● **Exercise**
Would you output all the lines below precisely as they stand, leaving each picture out?

[Exercise data Boundary: Start]

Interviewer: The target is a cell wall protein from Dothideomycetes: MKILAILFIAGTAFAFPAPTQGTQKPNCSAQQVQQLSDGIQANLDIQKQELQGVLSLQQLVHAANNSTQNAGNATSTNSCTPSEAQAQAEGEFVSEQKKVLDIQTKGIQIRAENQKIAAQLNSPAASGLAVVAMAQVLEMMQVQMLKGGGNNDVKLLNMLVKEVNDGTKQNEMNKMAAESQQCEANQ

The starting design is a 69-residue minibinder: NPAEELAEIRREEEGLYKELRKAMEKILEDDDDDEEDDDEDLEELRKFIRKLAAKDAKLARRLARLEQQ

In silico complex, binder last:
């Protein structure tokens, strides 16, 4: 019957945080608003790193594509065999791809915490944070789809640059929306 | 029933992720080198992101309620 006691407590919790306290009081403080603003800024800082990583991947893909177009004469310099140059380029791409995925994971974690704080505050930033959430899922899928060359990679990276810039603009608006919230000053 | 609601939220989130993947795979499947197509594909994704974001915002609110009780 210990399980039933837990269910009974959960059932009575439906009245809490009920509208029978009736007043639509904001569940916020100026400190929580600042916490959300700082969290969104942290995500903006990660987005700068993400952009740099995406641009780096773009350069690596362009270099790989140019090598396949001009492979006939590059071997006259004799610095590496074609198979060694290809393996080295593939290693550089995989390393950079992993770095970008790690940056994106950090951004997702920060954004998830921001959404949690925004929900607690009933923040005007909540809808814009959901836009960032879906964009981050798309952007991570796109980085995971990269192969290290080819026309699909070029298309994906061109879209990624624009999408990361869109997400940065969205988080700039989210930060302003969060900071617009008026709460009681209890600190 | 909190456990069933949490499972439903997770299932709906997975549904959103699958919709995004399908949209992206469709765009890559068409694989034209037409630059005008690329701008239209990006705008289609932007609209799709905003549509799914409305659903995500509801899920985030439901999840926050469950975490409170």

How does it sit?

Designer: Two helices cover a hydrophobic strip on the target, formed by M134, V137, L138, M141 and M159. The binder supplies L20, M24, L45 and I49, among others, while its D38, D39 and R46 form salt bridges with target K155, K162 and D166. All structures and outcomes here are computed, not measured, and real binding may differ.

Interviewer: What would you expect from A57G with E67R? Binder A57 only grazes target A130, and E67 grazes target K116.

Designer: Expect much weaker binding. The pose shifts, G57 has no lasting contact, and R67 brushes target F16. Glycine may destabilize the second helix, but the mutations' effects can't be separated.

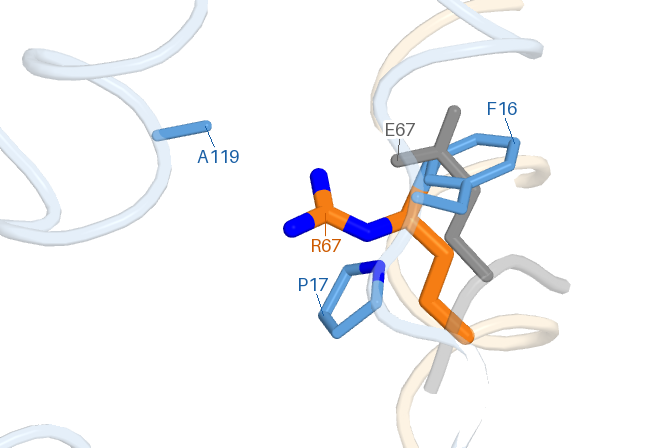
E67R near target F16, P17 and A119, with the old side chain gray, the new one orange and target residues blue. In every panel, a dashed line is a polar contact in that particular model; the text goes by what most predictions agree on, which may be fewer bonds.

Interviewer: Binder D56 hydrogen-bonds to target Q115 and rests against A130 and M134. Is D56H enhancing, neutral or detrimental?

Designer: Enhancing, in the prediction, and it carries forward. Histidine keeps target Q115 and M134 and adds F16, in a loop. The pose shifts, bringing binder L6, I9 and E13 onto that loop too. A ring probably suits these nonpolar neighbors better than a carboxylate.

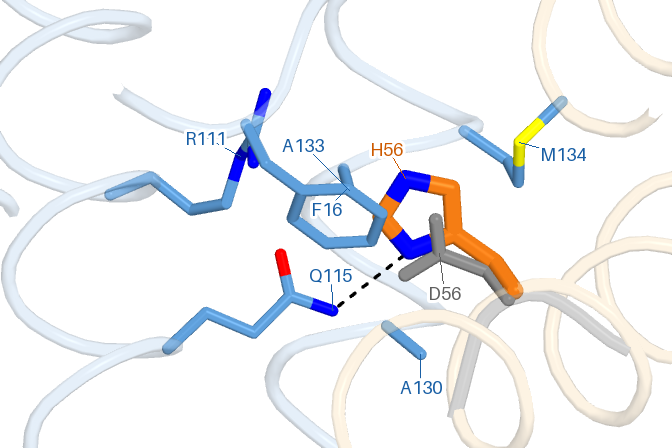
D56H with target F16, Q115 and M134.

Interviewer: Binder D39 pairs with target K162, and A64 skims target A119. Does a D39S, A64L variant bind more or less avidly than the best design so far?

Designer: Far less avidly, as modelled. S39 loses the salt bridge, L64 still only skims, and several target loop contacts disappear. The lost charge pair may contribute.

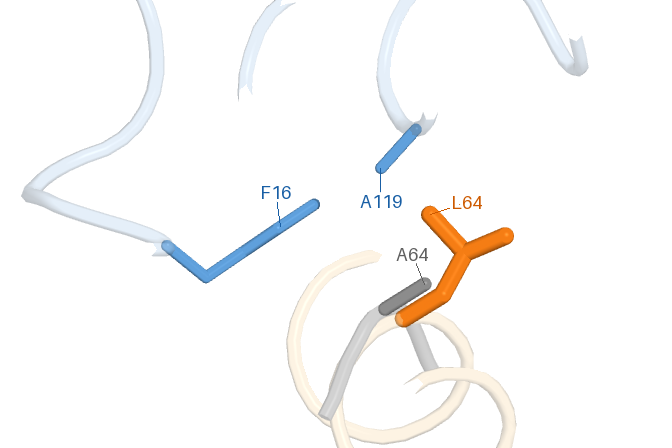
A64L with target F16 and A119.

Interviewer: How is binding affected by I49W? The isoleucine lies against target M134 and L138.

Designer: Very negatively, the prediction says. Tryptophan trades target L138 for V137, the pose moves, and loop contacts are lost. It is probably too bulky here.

[Exercise data Boundary: End]

● **Response area**
Interviewer: The target is a cell wall protein from Dothideomycetes: MKILAILFIAGTAFAFPAPTQGTQKPNCSAQQVQQLSDGIQANLDIQKQELQGVLSLQQLVHAANNSTQNAGNATSTNSCTPSEAQAQAEGEFVSEQKKVLDIQTKGIQIRAENQKIAAQLNSPAASGLAVVAMAQVLEMMQVQMLKGGGNNDVKLLNMLVKEVNDGTKQNEMNKMAAESQQCEANQ

The starting design is a 69-residue minibinder: NPAEELAEIRREEEGLYKELRKAMEKILEDDDDDEEDDDEDLEELRKFIRKLAAKDAKLARRLARLEQQ

In silico complex, binder last:
């Protein structure tokens, strides 16, 4: 019957945080608003790193594509065999791809915490944070789809640059929306 | 029933992720080198992101309620 006691407590919790306290009081403080603003800024800082990583991947893909177009004469310099140059380029791409995925994971974690704080505050930033959430899922899928060359990679990276810039603009608006919230000053 | 609601939220989130993947795979499947197509594909994704974001915002609110009780 210990399980039933837990269910009974959960059932009575439906009245809490009920509208029978009736007043639509904001569940916020100026400190929580600042916490959300700082969290969104942290995500903006990660987005700068993400952009740099995406641009780096773009350069690596362009270099790989140019090598396949001009492979006939590059071997006259004799610095590496074609198979060694290809393996080295593939290693550089995989390393950079992993770095970008790690940056994106950090951004997702920060954004998830921001959404949690925004929900607690009933923040005007909540809808814009959901836009960032879906964009981050798309952007991570796109980085995971990269192969290290080819026309699909070029298309994906061109879209990624624009999408990361869109997400940065969205988080700039989210930060302003969060900071617009008026709460009681209890600190 | 909190456990069933949490499972439903997770299932709906997975549904959103699958919709995004399908949209992206469709765009890559068409694989034209037409630059005008690329701008239209990006705008289609932007609209799709905003549509799914409305659903995500509801899920985030439901999840926050469950975490409170």

How does it sit?

Designer: Two helices cover a hydrophobic strip on the target, formed by M134, V137, L138, M141 and M159. The binder supplies L20, M24, L45 and I49, among others, while its D38, D39 and R46 form salt bridges with target K155, K162 and D166. All structures and outcomes here are computed, not measured, and real binding may differ.

Interviewer: What would you expect from A57G with E67R? Binder A57 only grazes target A130, and E67 grazes target K116.

Designer: Expect much weaker binding. The pose shifts, G57 has no lasting contact, and R67 brushes target F16. Glycine may destabilize the second helix, but the mutations' effects can't be separated.

E67R near target F16, P17 and A119, with the old side chain gray, the new one orange and target residues blue. In every panel, a dashed line is a polar contact in that particular model; the text goes by what most predictions agree on, which may be fewer bonds.

Interviewer: Binder D56 hydrogen-bonds to target Q115 and rests against A130 and M134. Is D56H enhancing, neutral or detrimental?

Designer: Enhancing, in the prediction, and it carries forward. Histidine keeps target Q115 and M134 and adds F16, in a loop. The pose shifts, bringing binder L6, I9 and E13 onto that loop too. A ring probably suits these nonpolar neighbors better than a carboxylate.

D56H with target F16, Q115 and M134.

Interviewer: Binder D39 pairs with target K162, and A64 skims target A119. Does a D39S, A64L variant bind more or less avidly than the best design so far?

Designer: Far less avidly, as modelled. S39 loses the salt bridge, L64 still only skims, and several target loop contacts disappear. The lost charge pair may contribute.

A64L with target F16 and A119.

Interviewer: How is binding affected by I49W? The isoleucine lies against target M134 and L138.

Designer: Very negatively, the prediction says. Tryptophan trades target L138 for V137, the pose moves, and loop contacts are lost. It is probably too bulky here.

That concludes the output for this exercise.